***** DATASET ENTRIES *****
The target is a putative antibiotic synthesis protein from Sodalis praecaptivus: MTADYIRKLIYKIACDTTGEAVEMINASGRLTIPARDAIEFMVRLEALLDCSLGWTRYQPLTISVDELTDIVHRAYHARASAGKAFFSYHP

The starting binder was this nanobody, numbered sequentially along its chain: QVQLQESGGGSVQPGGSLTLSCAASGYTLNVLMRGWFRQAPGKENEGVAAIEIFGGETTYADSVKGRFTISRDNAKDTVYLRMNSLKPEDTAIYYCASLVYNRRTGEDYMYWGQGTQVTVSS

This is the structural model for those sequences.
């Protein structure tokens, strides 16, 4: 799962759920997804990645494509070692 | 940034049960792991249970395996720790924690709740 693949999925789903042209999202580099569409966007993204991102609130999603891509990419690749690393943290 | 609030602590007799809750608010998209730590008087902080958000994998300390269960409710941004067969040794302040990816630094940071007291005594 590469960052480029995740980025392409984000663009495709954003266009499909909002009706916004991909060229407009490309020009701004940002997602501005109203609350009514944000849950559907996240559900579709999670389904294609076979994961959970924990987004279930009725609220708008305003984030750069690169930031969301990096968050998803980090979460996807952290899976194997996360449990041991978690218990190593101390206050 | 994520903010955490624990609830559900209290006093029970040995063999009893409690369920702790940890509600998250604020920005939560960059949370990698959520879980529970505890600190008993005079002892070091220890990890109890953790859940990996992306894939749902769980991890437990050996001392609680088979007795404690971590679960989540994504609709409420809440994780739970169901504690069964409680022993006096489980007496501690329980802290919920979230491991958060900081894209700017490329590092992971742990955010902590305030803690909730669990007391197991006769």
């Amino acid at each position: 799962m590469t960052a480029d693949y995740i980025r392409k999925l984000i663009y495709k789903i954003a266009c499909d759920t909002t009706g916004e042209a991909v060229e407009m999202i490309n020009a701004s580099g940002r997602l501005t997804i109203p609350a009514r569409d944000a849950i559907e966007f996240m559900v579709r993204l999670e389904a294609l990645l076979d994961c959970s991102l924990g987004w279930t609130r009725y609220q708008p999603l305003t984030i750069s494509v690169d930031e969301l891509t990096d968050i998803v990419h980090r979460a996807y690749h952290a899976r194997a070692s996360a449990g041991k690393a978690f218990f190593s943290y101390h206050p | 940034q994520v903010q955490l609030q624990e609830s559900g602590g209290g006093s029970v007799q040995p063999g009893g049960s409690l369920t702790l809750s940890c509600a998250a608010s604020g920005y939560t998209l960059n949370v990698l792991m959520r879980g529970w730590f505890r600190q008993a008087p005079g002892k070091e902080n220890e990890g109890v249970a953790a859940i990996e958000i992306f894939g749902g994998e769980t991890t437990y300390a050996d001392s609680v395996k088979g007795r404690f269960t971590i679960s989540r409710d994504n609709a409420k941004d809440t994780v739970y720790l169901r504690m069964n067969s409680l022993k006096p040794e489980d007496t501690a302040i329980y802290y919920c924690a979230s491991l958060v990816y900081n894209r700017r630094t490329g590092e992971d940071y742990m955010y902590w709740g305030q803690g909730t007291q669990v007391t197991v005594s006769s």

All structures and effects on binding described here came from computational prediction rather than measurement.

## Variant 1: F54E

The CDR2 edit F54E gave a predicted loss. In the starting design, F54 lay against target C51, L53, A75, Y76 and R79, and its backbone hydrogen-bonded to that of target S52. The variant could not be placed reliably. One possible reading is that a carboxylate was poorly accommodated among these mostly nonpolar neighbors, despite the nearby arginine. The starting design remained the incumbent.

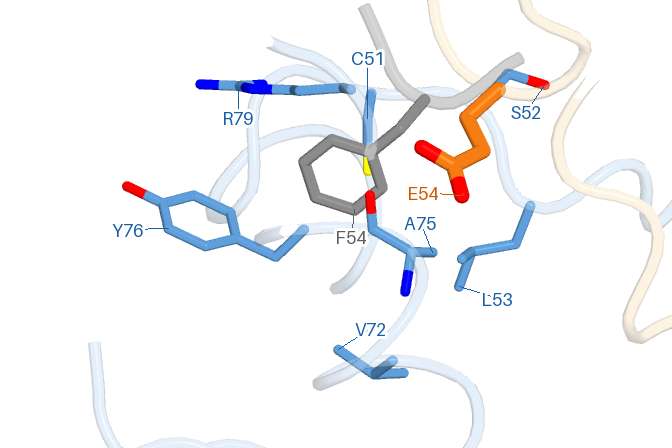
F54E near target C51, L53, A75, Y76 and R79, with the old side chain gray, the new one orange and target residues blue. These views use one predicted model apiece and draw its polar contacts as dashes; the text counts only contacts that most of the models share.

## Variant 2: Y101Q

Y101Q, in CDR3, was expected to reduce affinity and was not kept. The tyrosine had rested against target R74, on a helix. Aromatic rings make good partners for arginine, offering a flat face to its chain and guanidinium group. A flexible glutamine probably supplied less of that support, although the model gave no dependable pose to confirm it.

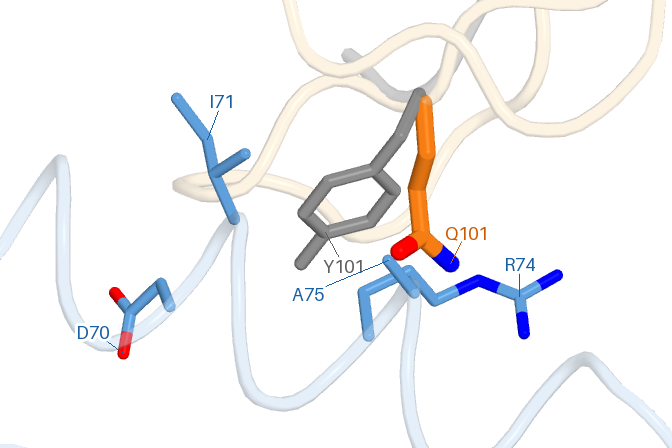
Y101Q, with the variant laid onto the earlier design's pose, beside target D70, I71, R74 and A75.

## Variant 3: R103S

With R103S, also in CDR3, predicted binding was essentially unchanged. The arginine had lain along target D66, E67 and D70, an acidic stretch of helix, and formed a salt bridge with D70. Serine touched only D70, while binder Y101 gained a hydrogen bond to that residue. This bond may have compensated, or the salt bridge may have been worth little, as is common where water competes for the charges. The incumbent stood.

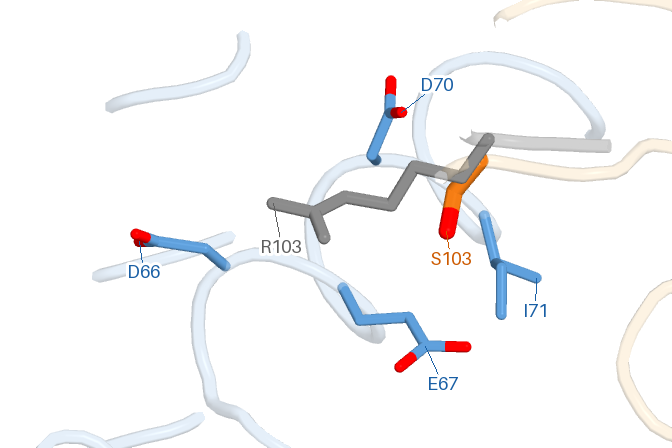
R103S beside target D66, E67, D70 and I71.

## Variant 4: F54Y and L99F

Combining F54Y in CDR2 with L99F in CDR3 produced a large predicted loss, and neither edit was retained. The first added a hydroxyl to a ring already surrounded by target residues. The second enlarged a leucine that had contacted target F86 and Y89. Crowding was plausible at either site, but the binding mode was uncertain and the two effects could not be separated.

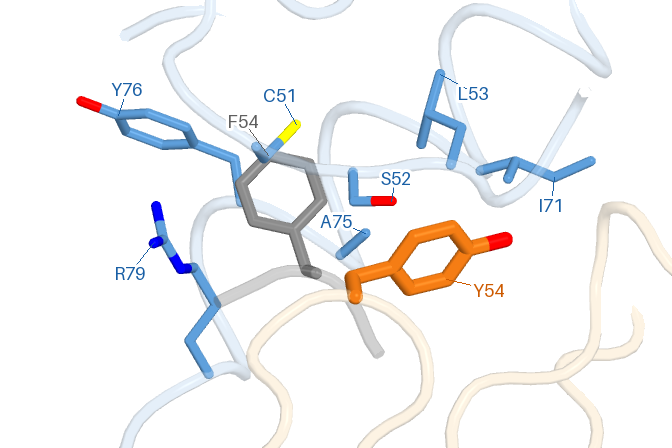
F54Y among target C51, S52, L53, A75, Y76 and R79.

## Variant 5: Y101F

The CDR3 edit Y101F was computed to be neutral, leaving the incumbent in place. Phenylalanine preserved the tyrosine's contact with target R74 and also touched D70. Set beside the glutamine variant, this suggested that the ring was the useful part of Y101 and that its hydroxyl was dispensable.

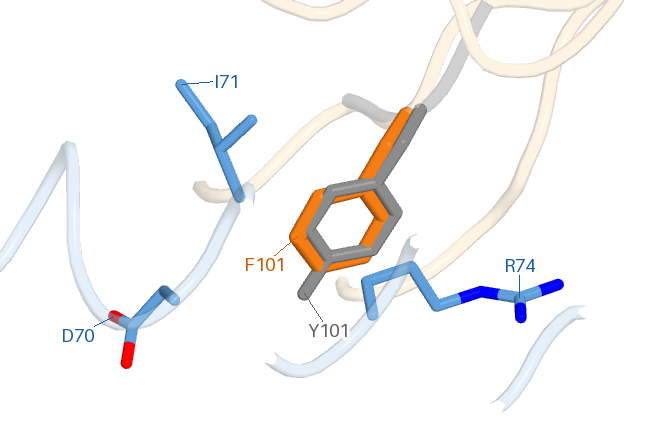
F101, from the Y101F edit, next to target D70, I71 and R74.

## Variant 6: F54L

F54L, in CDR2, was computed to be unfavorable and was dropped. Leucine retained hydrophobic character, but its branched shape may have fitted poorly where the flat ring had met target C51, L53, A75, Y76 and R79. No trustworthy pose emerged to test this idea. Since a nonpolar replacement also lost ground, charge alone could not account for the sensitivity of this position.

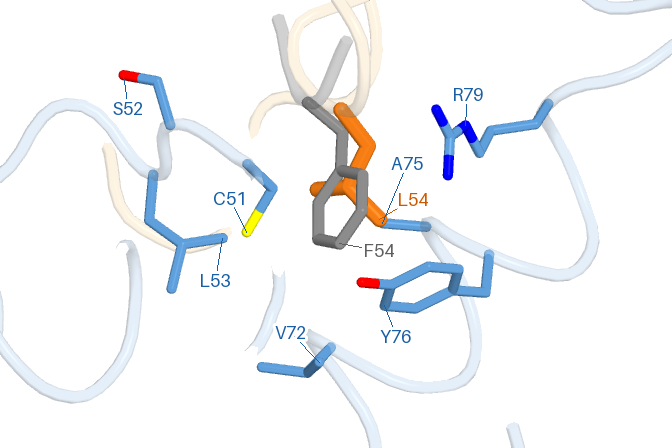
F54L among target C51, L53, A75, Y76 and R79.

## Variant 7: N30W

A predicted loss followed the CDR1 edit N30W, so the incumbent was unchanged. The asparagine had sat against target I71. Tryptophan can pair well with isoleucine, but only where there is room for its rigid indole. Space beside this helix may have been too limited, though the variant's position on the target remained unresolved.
*****
**WHAT IS REQUIRED**
The lines above, from the first through the one containing "This is the", must be restated word for word, with nothing added.

**RESPONSE TO THIS EXERCISE**
The target is a putative antibiotic synthesis protein from Sodalis praecaptivus: MTADYIRKLIYKIACDTTGEAVEMINASGRLTIPARDAIEFMVRLEALLDCSLGWTRYQPLTISVDELTDIVHRAYHARASAGKAFFSYHP

The starting binder was this nanobody, numbered sequentially along its chain: QVQLQESGGGSVQPGGSLTLSCAASGYTLNVLMRGWFRQAPGKENEGVAAIEIFGGETTYADSVKGRFTISRDNAKDTVYLRMNSLKPEDTAIYYCASLVYNRRTGEDYMYWGQGTQVTVSS

This is the structural model for those sequences.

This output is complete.